If you're not using the wireless network, then it should be disabled. If you're in an environment where you don't want intruders on your network, then it's a good idea to disable your wireless network. If an attacker gets onto your wireless network, the implications are about the same as if he got onto your wired network, since the two are typically bridged.

If you would like to provide wireless access but are afraid for the security of your wired network, then don't directly connect the two; but each on a separate network segment connected only by a properly-configured firewall.
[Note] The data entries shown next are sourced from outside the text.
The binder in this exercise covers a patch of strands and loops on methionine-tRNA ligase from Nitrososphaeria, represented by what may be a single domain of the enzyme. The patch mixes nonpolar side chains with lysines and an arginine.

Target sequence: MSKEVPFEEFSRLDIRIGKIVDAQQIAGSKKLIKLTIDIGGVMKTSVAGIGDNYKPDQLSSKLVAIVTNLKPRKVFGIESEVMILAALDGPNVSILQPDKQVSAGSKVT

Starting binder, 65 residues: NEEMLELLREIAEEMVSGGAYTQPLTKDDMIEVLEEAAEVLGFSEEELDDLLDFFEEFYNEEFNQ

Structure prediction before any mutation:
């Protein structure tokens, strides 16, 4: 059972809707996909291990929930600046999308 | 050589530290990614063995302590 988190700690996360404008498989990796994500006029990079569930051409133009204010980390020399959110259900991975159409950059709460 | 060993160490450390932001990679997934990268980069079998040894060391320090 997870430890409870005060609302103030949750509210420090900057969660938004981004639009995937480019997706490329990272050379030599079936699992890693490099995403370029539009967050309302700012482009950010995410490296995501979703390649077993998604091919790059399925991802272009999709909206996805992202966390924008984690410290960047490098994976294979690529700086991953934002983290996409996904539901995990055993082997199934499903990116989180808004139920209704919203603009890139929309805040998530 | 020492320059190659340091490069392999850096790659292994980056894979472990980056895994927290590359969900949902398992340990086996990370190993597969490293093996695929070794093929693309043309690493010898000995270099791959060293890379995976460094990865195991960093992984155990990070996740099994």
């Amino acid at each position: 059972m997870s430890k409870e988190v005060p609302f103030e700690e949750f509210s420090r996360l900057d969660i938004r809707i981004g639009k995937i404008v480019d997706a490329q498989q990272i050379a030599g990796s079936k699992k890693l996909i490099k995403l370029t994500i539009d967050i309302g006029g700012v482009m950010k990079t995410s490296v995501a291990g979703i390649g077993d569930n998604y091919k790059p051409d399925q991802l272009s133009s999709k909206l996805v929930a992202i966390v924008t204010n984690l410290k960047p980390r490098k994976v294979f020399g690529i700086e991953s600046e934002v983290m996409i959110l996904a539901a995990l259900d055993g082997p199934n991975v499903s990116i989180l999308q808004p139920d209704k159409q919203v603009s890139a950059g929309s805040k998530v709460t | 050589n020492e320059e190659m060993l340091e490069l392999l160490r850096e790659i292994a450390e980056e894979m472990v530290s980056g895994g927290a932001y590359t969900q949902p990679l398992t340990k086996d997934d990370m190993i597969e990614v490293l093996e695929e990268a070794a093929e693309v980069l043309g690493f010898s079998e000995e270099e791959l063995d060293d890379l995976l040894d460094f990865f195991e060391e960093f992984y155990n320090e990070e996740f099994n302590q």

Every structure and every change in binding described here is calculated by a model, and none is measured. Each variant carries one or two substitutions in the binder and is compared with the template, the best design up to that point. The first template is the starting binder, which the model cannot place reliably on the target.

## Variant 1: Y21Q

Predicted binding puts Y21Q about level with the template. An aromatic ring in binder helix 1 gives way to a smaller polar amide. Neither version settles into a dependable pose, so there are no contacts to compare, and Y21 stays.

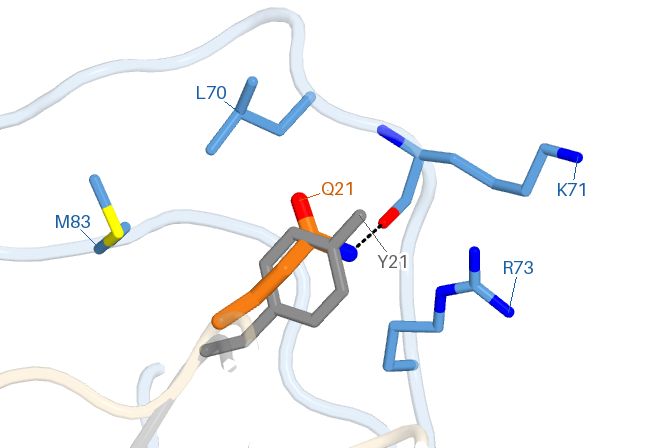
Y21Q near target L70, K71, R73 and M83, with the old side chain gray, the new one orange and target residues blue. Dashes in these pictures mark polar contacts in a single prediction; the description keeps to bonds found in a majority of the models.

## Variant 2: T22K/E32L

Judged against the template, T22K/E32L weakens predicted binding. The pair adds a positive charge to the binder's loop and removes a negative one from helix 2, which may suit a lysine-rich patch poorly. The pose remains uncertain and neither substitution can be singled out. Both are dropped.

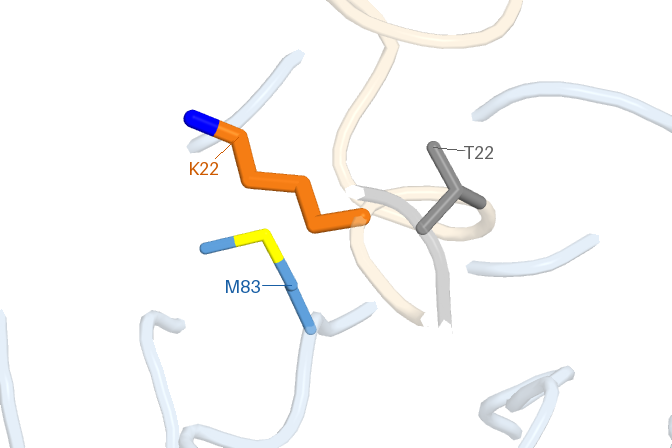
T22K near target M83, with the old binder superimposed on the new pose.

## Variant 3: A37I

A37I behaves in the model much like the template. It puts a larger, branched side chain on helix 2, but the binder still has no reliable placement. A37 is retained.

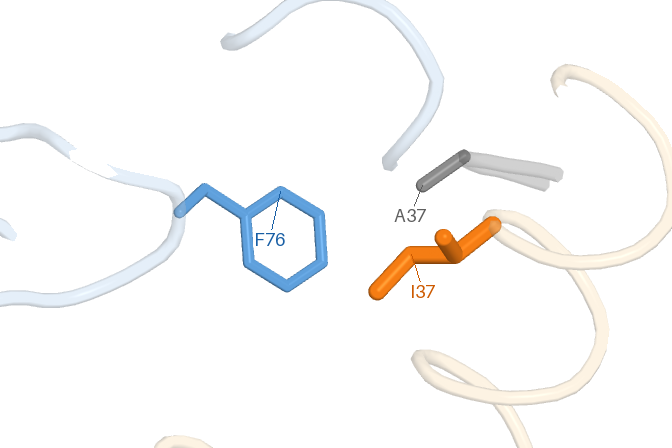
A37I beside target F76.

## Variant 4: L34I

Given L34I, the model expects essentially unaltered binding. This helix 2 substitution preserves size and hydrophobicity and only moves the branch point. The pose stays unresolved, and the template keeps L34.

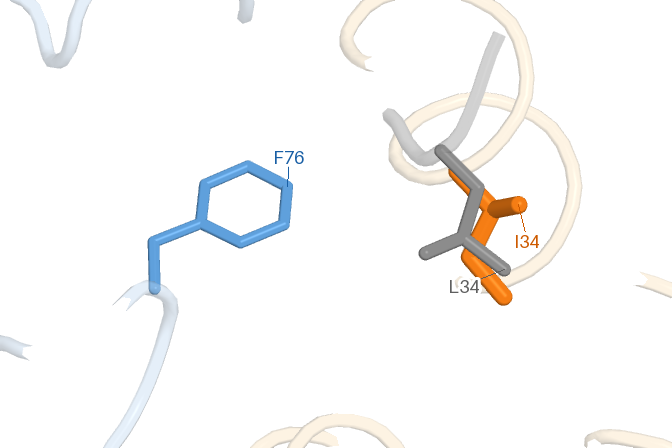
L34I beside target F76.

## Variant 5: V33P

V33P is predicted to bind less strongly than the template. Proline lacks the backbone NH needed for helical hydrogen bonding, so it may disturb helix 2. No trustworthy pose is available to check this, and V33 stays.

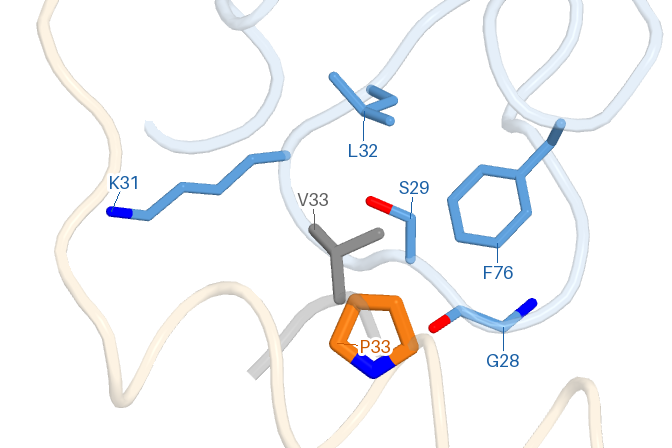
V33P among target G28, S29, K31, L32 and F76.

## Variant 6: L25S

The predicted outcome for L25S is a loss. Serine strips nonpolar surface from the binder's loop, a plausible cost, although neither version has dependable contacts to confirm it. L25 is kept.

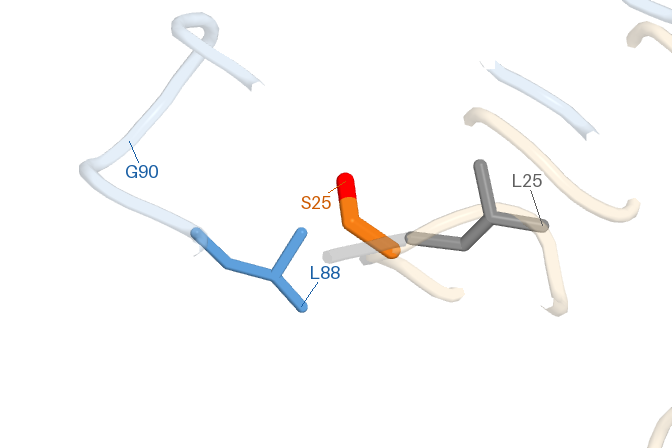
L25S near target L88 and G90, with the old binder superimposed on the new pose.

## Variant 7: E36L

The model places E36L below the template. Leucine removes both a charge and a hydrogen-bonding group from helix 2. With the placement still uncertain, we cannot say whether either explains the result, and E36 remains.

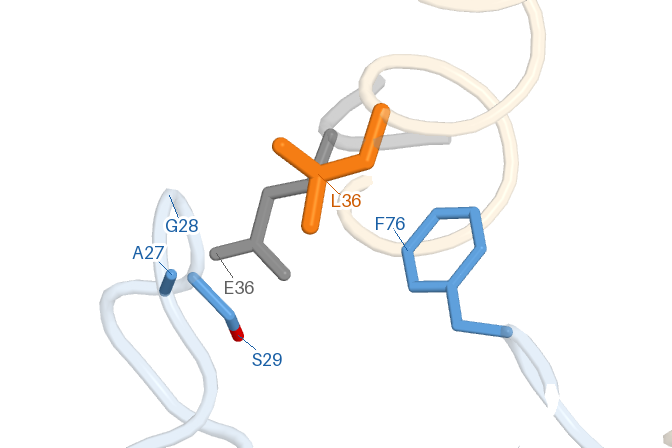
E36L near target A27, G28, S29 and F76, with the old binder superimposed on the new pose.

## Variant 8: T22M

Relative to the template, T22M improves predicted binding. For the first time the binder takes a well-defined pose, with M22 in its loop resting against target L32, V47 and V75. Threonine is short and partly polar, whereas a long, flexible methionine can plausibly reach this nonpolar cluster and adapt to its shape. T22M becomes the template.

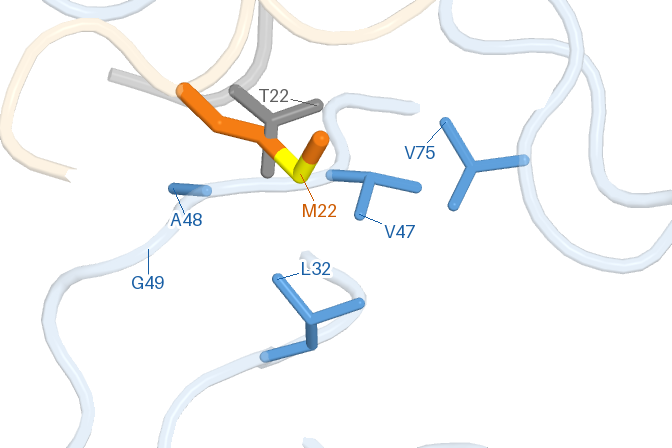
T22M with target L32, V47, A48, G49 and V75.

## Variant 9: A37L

  • Thanks. The networks in question would make be totally independent other than the laptops Commented Nov 14, 2012 at 5:51
  • I'm not sure that I understand that sentence "would make be.." and it seems kind of critical to understanding the problem.
    – MCW
    Commented Nov 14, 2012 at 17:44

I'm afraid I must disagree with @D.W. I have advised all of my clients to disable Split Tunnelling1. Split tunnelling essentially ensures that high risk traffic will follow the less secure route. Flipping the statement the other way, split tunnelling provides the attacker an easier path to your network. That means you're almost certainly wasting money on the controls & mitigations you're applying to the higher path. (I'm going to assert that unless you're spending a whole lot of $$ on ensuring that the security mechanisms on both routes are in synchrony, then they aren't synchronized).

Close corrollary to that - you've got two interfaces, and I'm going to attack the weaker of those interfaces. Long ago when I cared about denial of service there were a couple that worked only on specific interfaces, or places where the specific configuration of the network interface greatly enabled/inhibited the attack. Two interfaces doubles the chance that I'll find an interface specific attack vector.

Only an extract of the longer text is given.